İZMİR, FOÇA’DAN - LLEIDA, BELIANES’E UZAYAN ZEYTİN YOLCULUĞU


1700 Yıllık olduğu düşünülen ve halen özel günlerde kullanılan eski bir zeytin işliğini müze haline dönüştüren Belianes halkı bir gün Türk dostlarının buraya gelip o müzeyi gezip ve tarihin bir sayfasında yer alacaklarını rüyalarında görseler inanmazlardı diye düşünüyorum.

Ancak konu Zeytin ve Zeytinyağı olduğunda gönüllü zeytin aşıklarını hiçbir şey engellemiyor.

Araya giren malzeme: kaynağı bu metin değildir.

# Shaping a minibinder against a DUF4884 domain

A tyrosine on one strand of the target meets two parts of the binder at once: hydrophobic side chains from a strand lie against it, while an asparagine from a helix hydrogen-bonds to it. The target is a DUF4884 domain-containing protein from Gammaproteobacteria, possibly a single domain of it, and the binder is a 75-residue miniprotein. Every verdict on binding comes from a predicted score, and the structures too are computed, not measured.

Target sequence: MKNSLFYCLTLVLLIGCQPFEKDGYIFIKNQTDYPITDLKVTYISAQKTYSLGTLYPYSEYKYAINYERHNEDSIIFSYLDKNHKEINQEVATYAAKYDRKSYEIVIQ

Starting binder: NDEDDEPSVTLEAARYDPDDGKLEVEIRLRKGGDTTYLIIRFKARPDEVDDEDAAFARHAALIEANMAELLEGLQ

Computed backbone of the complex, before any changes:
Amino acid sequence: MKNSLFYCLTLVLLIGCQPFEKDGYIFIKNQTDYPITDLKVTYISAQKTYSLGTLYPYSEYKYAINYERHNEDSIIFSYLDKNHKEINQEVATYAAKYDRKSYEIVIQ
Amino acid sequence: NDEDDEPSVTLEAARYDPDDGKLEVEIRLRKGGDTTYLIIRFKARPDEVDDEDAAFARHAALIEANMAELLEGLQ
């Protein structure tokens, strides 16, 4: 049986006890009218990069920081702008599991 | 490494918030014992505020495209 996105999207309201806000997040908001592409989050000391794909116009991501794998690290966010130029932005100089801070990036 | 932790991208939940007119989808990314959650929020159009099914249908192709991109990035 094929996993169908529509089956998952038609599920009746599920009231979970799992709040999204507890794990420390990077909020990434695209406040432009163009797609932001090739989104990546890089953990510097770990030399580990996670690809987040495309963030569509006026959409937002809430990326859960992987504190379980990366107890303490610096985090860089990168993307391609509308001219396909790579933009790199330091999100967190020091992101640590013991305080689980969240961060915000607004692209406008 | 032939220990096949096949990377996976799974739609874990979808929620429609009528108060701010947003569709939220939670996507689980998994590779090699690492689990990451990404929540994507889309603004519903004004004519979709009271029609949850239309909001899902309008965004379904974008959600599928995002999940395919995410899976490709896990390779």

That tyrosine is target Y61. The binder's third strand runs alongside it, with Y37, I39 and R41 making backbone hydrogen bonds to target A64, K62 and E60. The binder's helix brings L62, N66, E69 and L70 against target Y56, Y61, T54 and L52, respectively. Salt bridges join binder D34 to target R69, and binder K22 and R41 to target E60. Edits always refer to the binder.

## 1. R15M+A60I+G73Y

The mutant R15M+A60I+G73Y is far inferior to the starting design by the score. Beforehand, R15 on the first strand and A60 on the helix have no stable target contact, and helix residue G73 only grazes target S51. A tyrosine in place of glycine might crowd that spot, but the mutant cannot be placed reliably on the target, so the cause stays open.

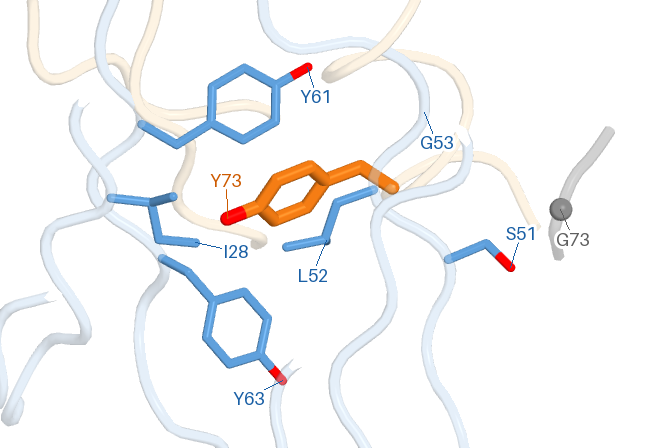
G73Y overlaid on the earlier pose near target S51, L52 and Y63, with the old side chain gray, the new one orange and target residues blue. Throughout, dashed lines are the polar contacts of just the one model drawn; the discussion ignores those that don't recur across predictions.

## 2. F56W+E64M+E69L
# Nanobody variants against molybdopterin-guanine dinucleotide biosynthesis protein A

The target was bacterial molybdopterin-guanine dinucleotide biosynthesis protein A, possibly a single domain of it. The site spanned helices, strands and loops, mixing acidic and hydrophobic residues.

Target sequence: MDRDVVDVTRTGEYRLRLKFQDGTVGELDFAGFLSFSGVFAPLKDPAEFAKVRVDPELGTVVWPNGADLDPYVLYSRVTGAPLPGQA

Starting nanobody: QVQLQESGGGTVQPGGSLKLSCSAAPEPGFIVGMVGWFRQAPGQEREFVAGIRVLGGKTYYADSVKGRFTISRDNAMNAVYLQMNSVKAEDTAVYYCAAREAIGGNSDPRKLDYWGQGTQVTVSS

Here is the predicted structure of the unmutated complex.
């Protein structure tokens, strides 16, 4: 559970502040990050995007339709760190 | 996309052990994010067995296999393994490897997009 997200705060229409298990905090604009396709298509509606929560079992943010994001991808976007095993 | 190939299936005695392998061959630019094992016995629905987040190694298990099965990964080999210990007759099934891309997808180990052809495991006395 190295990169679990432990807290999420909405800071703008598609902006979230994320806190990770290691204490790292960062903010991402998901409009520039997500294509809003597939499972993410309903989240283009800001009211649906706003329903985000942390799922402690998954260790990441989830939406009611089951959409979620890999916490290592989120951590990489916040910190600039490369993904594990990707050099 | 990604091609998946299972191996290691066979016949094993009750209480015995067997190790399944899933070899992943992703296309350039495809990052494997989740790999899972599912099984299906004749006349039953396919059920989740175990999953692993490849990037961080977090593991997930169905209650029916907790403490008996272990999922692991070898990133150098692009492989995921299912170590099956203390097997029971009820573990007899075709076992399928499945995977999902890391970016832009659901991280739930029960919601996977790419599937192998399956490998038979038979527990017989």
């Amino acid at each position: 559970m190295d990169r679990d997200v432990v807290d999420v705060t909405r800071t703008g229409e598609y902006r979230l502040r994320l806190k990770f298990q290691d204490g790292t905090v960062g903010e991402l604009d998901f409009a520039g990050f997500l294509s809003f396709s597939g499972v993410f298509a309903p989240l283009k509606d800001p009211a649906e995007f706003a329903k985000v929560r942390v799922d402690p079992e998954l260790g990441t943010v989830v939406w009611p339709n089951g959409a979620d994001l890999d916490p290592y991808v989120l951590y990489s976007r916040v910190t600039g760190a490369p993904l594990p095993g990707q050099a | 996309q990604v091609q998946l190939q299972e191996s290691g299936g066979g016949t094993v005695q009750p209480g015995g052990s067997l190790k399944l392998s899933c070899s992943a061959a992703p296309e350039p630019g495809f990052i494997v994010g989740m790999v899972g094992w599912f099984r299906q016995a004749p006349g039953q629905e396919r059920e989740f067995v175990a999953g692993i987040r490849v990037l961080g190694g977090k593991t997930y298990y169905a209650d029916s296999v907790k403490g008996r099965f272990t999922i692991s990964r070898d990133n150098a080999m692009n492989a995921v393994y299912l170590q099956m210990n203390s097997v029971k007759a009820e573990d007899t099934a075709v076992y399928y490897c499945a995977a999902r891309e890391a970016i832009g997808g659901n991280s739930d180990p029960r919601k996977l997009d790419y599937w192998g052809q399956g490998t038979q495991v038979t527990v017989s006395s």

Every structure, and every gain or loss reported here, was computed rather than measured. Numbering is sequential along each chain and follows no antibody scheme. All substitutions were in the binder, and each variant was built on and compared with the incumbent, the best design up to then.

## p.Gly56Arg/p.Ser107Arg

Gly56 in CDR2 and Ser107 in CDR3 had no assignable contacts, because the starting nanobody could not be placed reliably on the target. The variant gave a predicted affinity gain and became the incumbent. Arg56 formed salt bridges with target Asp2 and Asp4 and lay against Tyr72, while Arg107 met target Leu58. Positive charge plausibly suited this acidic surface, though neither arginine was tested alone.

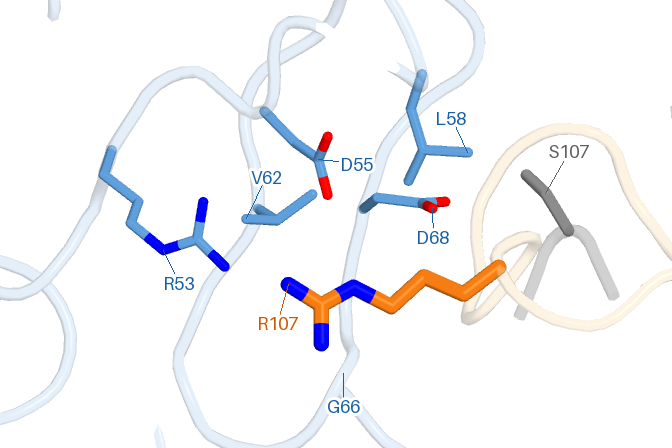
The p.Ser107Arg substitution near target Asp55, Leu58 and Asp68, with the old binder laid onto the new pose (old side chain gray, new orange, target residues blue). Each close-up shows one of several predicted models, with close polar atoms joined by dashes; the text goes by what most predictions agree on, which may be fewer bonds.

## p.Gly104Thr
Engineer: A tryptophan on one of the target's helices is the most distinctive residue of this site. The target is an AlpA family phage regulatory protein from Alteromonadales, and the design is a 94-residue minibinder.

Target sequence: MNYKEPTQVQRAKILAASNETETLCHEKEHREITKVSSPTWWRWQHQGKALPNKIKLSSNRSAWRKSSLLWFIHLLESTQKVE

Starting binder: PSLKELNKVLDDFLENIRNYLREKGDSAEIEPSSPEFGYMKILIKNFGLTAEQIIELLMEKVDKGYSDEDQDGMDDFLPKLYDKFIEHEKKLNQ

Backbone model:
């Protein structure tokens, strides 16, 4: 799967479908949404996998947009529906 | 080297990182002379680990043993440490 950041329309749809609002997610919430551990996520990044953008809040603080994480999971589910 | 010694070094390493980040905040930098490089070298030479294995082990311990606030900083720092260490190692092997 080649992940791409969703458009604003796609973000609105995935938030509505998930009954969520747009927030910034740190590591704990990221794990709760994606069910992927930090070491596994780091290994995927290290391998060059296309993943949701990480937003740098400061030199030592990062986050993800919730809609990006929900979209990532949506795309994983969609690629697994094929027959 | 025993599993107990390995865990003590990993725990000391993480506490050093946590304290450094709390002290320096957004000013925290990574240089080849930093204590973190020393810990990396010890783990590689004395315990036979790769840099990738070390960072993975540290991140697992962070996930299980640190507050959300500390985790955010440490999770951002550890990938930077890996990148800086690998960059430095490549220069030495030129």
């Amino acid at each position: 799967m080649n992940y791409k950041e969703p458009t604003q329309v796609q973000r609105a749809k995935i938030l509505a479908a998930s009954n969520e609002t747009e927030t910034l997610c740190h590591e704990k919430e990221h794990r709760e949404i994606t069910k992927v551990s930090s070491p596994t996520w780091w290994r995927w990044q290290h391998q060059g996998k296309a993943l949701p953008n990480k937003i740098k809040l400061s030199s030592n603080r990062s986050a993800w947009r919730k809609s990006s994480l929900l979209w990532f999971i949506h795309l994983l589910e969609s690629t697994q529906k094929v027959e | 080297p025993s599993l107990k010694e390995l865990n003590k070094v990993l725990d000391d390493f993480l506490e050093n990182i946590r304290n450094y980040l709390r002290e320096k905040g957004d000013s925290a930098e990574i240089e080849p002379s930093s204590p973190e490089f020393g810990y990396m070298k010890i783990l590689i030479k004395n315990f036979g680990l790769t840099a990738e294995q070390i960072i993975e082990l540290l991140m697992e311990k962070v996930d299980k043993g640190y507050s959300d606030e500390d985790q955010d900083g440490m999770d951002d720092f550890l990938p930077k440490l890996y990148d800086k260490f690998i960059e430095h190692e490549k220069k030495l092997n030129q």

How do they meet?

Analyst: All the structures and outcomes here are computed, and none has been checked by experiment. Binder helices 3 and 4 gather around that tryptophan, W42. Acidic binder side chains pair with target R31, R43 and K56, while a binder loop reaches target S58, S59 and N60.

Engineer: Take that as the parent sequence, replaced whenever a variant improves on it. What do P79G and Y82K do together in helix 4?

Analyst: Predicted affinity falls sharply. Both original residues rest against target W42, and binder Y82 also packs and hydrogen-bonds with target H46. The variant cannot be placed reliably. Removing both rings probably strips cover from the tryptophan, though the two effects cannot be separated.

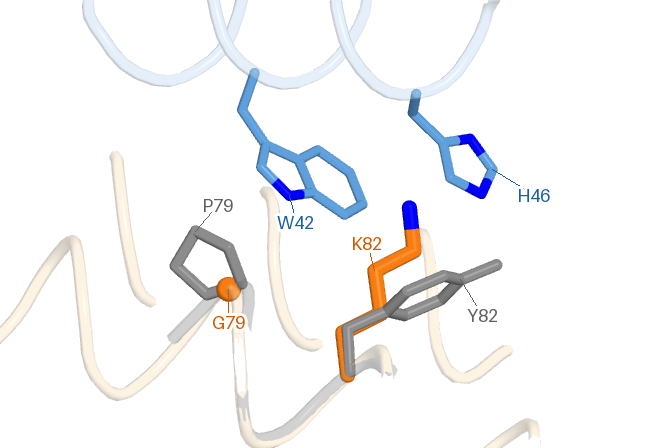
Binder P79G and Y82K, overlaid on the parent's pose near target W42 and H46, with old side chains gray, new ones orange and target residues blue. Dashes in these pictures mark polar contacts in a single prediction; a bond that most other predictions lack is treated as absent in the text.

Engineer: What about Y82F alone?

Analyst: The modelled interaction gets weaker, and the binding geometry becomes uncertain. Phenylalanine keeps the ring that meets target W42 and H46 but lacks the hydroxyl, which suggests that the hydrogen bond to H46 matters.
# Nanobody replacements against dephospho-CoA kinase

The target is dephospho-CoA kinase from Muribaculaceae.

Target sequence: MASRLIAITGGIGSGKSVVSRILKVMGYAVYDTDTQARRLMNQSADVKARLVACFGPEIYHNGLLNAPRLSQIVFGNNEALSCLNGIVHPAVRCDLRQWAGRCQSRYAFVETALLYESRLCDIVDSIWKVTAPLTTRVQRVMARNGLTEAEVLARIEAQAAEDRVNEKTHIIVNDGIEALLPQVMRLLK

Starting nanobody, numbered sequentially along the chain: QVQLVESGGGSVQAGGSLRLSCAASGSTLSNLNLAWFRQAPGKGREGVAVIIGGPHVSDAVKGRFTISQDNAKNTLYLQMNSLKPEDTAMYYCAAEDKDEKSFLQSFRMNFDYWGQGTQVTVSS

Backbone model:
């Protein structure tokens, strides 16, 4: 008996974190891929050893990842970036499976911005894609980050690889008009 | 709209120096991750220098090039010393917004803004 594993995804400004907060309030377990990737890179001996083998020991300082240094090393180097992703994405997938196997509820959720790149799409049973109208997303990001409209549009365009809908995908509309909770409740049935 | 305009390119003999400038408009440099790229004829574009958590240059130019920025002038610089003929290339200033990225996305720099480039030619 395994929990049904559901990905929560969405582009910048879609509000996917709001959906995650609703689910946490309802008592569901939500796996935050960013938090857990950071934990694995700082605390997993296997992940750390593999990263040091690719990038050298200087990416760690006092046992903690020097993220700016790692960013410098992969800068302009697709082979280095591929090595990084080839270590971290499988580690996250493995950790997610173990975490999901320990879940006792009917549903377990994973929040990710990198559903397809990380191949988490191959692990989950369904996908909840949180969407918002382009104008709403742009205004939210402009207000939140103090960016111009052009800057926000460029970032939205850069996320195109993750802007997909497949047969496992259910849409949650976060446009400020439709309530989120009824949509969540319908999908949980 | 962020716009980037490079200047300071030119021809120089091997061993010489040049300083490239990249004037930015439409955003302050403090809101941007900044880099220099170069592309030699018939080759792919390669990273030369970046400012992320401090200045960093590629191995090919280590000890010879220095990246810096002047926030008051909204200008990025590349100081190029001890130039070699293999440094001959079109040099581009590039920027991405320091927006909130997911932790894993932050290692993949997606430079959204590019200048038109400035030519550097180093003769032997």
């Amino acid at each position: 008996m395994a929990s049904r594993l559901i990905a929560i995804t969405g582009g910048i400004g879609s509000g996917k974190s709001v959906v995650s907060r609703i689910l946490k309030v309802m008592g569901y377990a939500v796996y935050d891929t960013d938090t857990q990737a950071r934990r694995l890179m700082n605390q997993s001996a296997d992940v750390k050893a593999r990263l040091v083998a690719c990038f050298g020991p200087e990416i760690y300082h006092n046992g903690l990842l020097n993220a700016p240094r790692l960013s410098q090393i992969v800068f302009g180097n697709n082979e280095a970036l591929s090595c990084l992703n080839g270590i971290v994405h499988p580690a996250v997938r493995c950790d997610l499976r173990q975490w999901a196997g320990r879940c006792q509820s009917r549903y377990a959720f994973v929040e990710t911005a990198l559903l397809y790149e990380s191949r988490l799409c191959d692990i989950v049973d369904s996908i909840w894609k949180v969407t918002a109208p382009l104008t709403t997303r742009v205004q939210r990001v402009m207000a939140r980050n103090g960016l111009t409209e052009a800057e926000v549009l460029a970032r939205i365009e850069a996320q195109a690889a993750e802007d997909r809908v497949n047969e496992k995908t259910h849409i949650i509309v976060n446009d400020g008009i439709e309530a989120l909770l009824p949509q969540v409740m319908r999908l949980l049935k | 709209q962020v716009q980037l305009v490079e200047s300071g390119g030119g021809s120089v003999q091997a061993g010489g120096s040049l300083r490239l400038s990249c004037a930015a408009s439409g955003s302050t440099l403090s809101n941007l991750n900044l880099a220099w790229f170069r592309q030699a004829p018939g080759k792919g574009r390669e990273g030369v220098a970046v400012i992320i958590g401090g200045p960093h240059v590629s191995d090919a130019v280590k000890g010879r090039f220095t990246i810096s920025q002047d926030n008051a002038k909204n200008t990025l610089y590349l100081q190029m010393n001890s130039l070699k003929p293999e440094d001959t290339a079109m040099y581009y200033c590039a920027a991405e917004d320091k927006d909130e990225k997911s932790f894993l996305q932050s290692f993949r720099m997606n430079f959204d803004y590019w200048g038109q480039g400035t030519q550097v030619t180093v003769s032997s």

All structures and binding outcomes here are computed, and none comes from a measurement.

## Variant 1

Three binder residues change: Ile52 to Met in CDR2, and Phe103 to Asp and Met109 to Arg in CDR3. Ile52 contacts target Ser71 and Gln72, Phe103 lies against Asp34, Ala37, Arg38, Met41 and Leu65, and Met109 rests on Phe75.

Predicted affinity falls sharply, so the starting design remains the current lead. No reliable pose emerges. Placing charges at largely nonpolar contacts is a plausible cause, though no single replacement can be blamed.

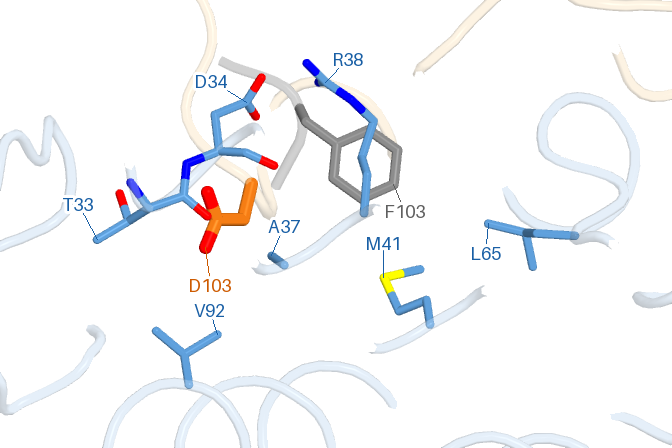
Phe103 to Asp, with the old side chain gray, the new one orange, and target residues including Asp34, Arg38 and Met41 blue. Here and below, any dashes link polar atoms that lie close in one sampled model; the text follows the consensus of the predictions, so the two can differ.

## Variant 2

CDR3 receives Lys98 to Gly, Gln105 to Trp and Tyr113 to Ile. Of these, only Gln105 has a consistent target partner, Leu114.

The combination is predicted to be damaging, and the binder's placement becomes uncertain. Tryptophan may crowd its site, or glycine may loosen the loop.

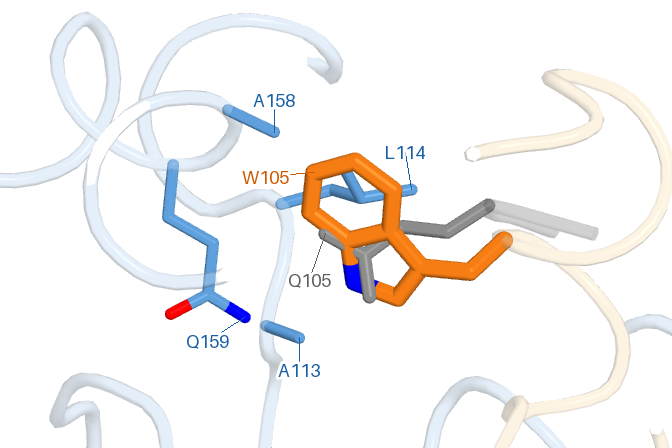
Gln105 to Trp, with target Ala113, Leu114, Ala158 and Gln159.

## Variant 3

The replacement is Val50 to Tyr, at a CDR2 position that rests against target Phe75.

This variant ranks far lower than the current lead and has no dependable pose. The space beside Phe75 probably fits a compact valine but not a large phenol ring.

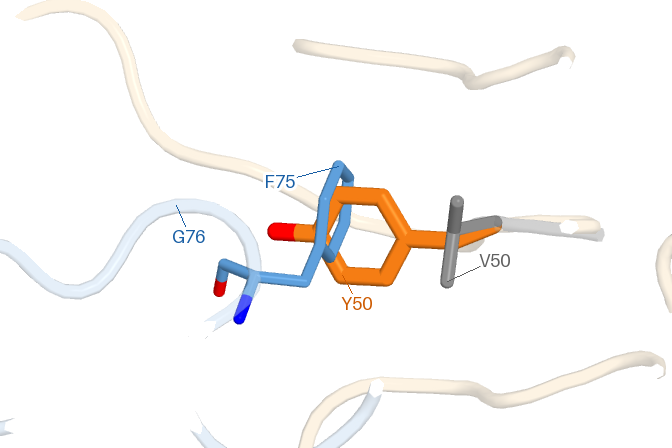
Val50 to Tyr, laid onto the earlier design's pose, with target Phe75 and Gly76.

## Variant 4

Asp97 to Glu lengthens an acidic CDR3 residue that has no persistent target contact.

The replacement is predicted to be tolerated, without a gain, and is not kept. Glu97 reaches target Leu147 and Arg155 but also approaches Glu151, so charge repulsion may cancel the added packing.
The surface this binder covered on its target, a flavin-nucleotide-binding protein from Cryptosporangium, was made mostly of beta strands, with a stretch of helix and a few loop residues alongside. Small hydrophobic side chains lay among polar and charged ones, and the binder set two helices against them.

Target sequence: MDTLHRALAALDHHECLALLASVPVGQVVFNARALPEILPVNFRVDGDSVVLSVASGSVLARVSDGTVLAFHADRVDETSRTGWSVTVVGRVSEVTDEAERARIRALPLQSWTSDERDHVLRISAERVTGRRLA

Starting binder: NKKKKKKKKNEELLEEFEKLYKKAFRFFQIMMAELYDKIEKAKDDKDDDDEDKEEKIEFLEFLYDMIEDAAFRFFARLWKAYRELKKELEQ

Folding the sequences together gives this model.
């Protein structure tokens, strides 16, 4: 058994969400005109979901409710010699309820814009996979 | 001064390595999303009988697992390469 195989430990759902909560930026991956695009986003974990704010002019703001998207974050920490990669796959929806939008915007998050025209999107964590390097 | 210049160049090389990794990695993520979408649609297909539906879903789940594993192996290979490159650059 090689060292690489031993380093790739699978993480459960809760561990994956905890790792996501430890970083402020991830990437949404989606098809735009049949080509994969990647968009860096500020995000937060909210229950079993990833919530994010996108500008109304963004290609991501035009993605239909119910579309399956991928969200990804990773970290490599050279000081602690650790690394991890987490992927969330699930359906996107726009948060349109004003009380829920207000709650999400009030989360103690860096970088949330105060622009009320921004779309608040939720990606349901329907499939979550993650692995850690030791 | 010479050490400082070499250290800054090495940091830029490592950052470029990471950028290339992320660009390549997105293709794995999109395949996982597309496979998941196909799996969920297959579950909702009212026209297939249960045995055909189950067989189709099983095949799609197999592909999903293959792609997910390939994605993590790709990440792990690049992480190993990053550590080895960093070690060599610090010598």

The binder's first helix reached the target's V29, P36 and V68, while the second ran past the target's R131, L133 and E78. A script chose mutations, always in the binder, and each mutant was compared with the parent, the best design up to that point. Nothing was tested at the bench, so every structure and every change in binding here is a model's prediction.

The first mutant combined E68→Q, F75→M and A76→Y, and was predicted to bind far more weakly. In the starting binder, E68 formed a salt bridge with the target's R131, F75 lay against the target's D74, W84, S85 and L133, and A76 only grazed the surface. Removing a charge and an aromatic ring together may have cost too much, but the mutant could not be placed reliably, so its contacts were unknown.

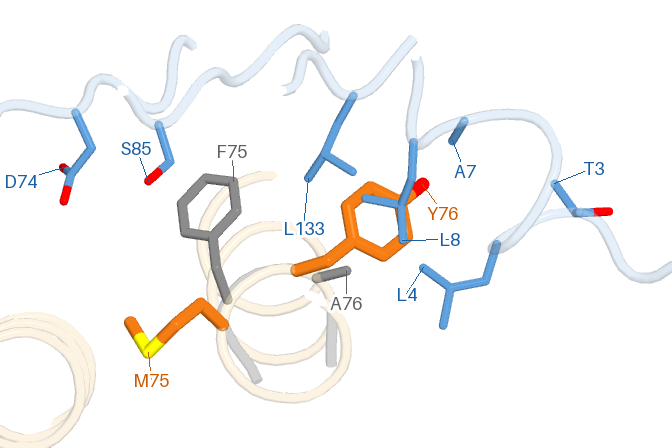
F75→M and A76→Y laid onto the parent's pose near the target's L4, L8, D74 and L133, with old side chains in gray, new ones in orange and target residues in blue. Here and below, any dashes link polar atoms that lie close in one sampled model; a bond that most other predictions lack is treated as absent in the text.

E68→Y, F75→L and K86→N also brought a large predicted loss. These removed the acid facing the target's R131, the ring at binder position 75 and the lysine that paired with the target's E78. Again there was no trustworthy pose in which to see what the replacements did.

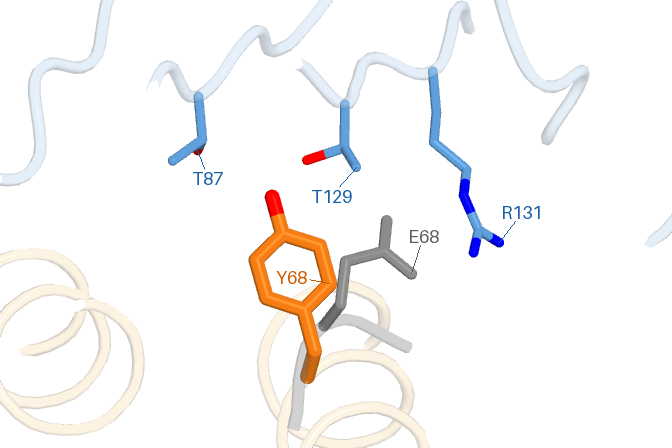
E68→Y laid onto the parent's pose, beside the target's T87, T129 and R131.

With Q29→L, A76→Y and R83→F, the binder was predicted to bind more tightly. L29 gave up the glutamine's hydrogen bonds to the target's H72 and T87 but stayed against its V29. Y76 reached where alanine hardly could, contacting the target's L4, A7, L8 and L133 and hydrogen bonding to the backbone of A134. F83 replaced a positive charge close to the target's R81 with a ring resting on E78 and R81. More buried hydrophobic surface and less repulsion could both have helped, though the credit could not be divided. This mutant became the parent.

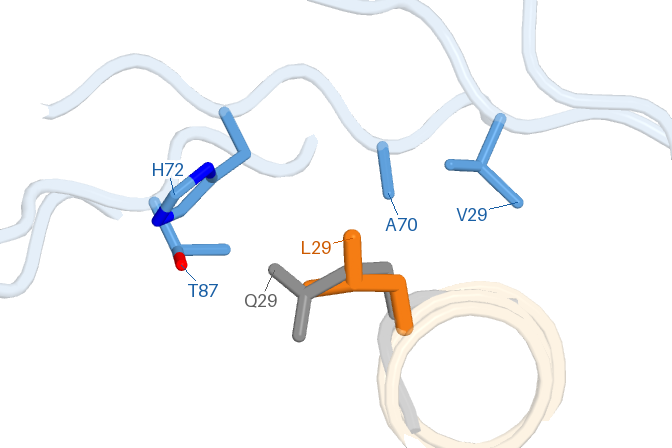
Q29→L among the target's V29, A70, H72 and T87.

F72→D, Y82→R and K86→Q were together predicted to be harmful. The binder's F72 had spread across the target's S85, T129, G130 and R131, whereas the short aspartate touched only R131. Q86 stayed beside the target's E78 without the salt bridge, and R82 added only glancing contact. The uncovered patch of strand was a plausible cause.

Egede Atölye Derneği’nin kurucusu Zeynep’i bu geziye kadar tanımıyordum, kimdir? Ne yapar bilmiyordum. Geçen yıllarda Foça’da düzenlemiş olduğu Zeytin konulu seminerlere de inanın sıcak bakmamıştım. Orada zeytin konuşuluyor ve ülkemizden zeytini bilen kimse yok, açıkcası farklı şeyler de düşünmemiş değildim. Ta ki , Aydın’dan arkadaşım olan Hasan KÖŞKLÜ’nün oğlu Satvet bu eğitim seferberliğine katılıncaya kadar. Ortak noktanın zeytin olduğu insanların fikirlerini paylaştıkları bir ortam oluşturulmuştu ve bu zincir bugünlerin yaşanmasına vesile olmuştu. Bir avuç zeytin sevdalısı her şeyi başarmıştı.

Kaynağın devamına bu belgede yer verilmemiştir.